Work request:
Write out the stretch of lines below that begins at the line with "A helical leucine, set" and ends at the line with "Structure prediction before", including both, exactly as given and nothing more.

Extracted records

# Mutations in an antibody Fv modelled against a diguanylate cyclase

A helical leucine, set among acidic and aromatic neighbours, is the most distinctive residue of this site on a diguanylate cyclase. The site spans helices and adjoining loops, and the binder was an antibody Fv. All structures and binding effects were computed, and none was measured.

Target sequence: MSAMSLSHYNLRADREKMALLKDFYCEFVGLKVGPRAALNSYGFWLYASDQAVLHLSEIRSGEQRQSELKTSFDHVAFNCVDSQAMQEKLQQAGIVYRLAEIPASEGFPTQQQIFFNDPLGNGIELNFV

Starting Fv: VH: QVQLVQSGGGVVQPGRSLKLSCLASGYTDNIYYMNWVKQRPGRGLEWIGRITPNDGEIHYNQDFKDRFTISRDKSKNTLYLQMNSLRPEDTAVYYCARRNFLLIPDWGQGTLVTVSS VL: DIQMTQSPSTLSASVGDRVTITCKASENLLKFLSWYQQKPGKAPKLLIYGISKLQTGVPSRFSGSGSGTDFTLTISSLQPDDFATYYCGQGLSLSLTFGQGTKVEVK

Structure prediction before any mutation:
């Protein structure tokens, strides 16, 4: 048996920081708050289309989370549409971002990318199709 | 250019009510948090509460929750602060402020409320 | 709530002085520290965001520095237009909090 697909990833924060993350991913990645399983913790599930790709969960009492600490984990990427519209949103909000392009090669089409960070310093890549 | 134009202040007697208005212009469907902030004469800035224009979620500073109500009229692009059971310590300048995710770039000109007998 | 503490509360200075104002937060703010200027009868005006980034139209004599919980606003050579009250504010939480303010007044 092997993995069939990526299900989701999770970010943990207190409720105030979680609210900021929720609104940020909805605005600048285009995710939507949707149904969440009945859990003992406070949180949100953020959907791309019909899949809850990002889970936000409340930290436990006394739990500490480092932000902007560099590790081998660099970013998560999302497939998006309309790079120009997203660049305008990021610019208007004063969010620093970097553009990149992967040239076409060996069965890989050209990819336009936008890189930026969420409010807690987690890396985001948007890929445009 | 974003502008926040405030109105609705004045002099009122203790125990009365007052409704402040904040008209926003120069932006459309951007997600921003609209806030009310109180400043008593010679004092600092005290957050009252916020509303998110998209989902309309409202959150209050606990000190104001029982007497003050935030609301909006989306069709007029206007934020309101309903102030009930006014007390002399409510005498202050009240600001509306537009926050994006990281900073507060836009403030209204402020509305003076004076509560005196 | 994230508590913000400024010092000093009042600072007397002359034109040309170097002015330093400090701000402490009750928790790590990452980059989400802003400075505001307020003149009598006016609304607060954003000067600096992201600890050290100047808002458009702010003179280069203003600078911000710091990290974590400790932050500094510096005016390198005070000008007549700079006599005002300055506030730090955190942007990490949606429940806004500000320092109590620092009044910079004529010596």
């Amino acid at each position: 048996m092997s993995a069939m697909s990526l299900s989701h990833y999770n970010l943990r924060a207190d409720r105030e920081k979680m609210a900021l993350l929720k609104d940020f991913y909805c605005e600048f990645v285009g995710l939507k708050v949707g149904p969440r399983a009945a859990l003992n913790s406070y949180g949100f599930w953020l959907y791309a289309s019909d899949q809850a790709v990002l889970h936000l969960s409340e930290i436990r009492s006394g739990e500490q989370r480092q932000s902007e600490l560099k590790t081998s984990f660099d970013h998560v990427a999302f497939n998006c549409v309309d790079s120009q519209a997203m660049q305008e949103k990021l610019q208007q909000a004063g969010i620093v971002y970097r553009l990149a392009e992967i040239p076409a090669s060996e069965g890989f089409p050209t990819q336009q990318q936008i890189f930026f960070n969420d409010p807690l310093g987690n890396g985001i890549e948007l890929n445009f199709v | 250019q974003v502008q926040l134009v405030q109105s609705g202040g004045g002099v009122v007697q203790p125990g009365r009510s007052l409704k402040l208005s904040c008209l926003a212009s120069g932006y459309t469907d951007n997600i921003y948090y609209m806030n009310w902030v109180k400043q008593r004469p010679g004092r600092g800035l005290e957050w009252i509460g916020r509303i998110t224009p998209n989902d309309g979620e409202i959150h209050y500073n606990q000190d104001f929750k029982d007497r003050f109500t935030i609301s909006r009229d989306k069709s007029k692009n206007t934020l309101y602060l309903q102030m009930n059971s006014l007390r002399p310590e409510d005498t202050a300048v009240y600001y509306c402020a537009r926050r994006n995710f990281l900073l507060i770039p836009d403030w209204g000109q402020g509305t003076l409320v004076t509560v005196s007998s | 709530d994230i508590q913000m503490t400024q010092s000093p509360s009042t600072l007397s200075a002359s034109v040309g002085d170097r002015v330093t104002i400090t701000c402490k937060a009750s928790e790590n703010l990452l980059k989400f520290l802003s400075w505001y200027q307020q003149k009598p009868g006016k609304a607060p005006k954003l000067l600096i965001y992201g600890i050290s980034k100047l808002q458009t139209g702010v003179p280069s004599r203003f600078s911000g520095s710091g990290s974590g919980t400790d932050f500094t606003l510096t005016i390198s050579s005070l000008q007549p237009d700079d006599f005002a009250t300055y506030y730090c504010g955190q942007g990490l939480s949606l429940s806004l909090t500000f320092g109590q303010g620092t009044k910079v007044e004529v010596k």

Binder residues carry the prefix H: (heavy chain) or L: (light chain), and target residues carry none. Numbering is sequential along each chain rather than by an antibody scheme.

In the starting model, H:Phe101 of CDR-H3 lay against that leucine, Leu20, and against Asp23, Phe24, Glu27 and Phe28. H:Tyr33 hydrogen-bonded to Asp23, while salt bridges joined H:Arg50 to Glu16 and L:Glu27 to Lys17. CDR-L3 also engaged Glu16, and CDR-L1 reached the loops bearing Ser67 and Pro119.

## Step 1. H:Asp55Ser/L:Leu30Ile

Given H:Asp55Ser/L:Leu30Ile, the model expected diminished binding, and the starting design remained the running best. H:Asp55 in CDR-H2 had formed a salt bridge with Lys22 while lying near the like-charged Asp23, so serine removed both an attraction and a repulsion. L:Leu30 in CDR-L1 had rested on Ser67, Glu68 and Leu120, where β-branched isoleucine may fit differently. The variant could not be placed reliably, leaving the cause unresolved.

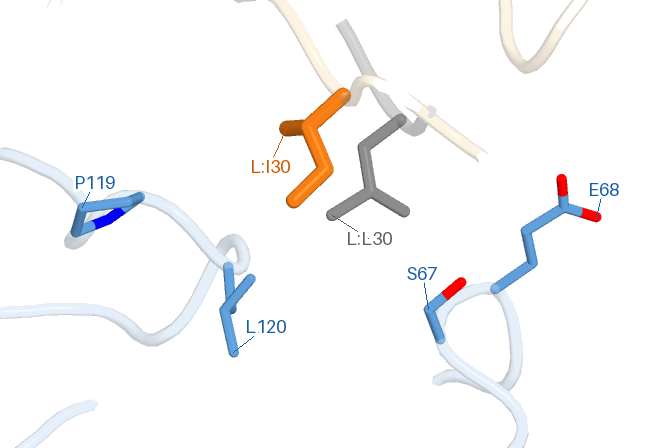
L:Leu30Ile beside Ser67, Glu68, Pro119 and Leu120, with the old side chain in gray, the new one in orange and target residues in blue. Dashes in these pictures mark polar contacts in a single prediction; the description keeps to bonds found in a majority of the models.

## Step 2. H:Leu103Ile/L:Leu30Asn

Response to the task:
A helical leucine, set among acidic and aromatic neighbours, is the most distinctive residue of this site on a diguanylate cyclase. The site spans helices and adjoining loops, and the binder was an antibody Fv. All structures and binding effects were computed, and none was measured.

Target sequence: MSAMSLSHYNLRADREKMALLKDFYCEFVGLKVGPRAALNSYGFWLYASDQAVLHLSEIRSGEQRQSELKTSFDHVAFNCVDSQAMQEKLQQAGIVYRLAEIPASEGFPTQQQIFFNDPLGNGIELNFV

Starting Fv: VH: QVQLVQSGGGVVQPGRSLKLSCLASGYTDNIYYMNWVKQRPGRGLEWIGRITPNDGEIHYNQDFKDRFTISRDKSKNTLYLQMNSLRPEDTAVYYCARRNFLLIPDWGQGTLVTVSS VL: DIQMTQSPSTLSASVGDRVTITCKASENLLKFLSWYQQKPGKAPKLLIYGISKLQTGVPSRFSGSGSGTDFTLTISSLQPDDFATYYCGQGLSLSLTFGQGTKVEVK

Structure prediction before any mutation:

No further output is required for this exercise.